Joe Miller for president
Before Eliot Spitzer went all Rachel Maddow on him last week, Texas Gov. Rick
Perry (R) was saying that he saw the future of America rising with the
governors, not the president or Congress.
But apoplexy set in with the host before Perry could advance his thesis. He did
manage to get out the radically old idea that the states should be allowed to
manage their own Social Security. Unquestionably he is right. But what is more
important in this election cycle than whether old-school conservatives or new-school
win the congressional debate on earmarks is whether the 600-plus newly elected conservatives
in the states will find a working model for Perry’s thesis. Like all theses, to
become reality this one needs a place to begin and an avatar. The place should
be Alaska and the avatar should be Joe Miller of Alaska. Miller should bring
these ideas forward, possibly as a third party: a Federalist Party candidate
for president in 2012. The scorn poured upon Sarah Palin by the MSM had a
reverse effect; it raised her to national prominence. The strange and unlikely
Murkowski contention has done the same for Miller.
There are a lot of things that have happened these past two years that
Americans find interesting but don’t quite understand, as we have been
conditioned since kindergarten by other explanations that are reinforced daily.
Like how the 17th Amendment, passed in 1913, makes any difference in our lives.

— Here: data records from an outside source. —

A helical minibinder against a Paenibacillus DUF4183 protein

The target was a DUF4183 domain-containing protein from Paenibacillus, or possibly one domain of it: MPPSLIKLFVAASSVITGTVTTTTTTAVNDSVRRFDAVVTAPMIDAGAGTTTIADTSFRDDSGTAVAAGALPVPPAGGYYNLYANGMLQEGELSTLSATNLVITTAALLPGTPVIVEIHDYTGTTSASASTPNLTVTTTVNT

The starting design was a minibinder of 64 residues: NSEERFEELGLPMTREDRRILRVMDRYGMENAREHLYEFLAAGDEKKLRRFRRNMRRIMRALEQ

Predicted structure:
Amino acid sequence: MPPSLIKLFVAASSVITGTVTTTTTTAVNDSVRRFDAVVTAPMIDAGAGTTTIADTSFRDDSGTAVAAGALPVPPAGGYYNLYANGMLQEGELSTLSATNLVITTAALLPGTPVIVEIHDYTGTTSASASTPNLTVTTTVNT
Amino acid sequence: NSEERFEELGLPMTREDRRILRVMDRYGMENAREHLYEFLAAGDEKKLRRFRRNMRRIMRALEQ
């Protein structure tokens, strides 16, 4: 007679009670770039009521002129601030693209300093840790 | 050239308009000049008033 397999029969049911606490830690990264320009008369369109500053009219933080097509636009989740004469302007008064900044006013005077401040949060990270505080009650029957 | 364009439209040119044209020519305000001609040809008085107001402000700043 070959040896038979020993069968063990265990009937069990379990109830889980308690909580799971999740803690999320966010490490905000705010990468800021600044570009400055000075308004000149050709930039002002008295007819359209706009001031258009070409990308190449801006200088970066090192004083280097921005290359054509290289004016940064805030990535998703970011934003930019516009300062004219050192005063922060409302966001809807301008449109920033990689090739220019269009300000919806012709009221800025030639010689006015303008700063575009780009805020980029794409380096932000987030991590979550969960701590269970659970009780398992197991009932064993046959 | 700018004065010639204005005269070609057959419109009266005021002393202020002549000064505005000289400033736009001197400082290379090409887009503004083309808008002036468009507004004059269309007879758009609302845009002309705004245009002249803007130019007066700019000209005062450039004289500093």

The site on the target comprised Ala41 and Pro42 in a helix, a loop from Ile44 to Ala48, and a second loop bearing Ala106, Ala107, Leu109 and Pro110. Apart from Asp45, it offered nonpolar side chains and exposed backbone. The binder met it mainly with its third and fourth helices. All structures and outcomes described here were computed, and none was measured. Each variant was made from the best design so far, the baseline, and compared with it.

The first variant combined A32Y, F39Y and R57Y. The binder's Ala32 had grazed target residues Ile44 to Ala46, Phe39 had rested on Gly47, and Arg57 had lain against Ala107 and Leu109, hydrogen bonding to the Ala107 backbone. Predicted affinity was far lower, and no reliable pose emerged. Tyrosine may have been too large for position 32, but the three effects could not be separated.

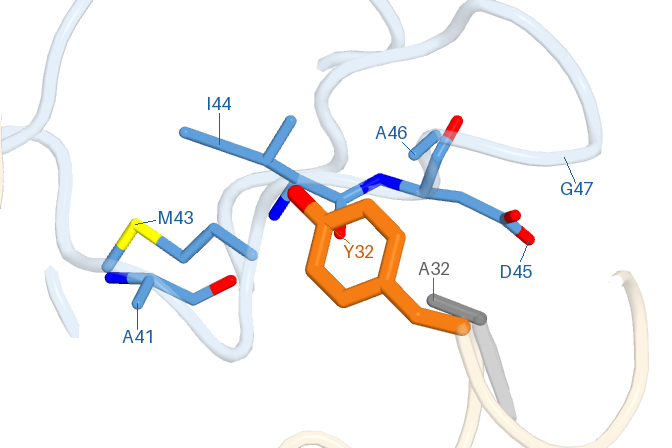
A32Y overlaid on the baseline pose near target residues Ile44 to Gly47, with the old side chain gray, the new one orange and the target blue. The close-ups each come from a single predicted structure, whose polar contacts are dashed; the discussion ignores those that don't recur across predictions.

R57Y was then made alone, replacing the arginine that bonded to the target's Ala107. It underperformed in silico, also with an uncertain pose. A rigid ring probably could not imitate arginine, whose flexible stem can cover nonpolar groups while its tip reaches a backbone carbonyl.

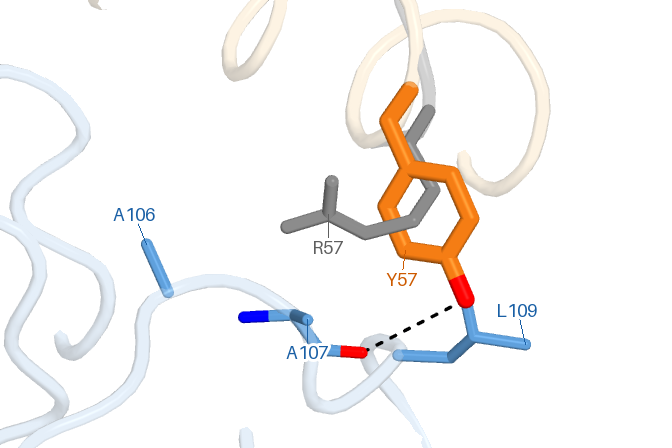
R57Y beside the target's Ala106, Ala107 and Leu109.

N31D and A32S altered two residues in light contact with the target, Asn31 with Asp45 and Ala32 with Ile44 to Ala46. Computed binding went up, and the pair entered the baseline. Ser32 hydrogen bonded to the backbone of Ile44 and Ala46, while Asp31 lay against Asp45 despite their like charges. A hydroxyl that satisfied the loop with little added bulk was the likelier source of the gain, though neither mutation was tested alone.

It takes some explication and some explanation. Judge Andrew Napolitano well explains
how it took power from the states and gave it to central government, why it is
unconstitutional, and why it made presidents like Clinton, W. Bush and Obama
grand imperial celestial potentates. What is the end result of this gargantuan,
globalist delusion (The Washington Post’s
Steven Pearlstein’s excellent phrase, “dysfunctional co-dependency”) in the practical
and material governance of states and individuals and in human freedom and
development? We become a vulnerable and dependent prey species. A penguin horde
in a sea of hungry predators.
Judge Napolitano’s Fox Business show “Freedom Watch” explains to millions today
what only a few of us were talking about in small, fussy libertarian journals
just two years ago. It may be seen as a barometer of American temperament that
his show goes after the election from a Saturday morning special to five nights
a week primetime. This new movement has gone beyond Beck’s rants and Mall
rallies. Thoughtful and committed people are interested. But it takes
responsible new people to lead the way to new thinking and visualization.
Perry, Judge Napolitano and Palin form a context, and with Miller as action
man, a quaternity: a trail leading to the future.
The Murkowski/Miller conflict is a classic struggle of Old Temple vs. New
Temple; the old, with witch doctors and shamans in attendance, hoping against
hope to prevent the awakening of a new generation. It happens every generation.
It never works. The old — Lisa Murkowski, Nancy Pelosi — become icons of
intransigence; like Ozzy Osbourne and Keith Richards, embarrassing residue of
time past that won’t let go. We experienced this in the ’60s. We experience it
again today.
Sarah Palin is Mama Grizzly of this new movement and Rick Perry is Papa Bear.
But there is not now a potentially more effective leader and advocate for the
new directions than Joe Miller, and not a better Petri dish for this new
experiment in self-reliance and self-determination than Alaska.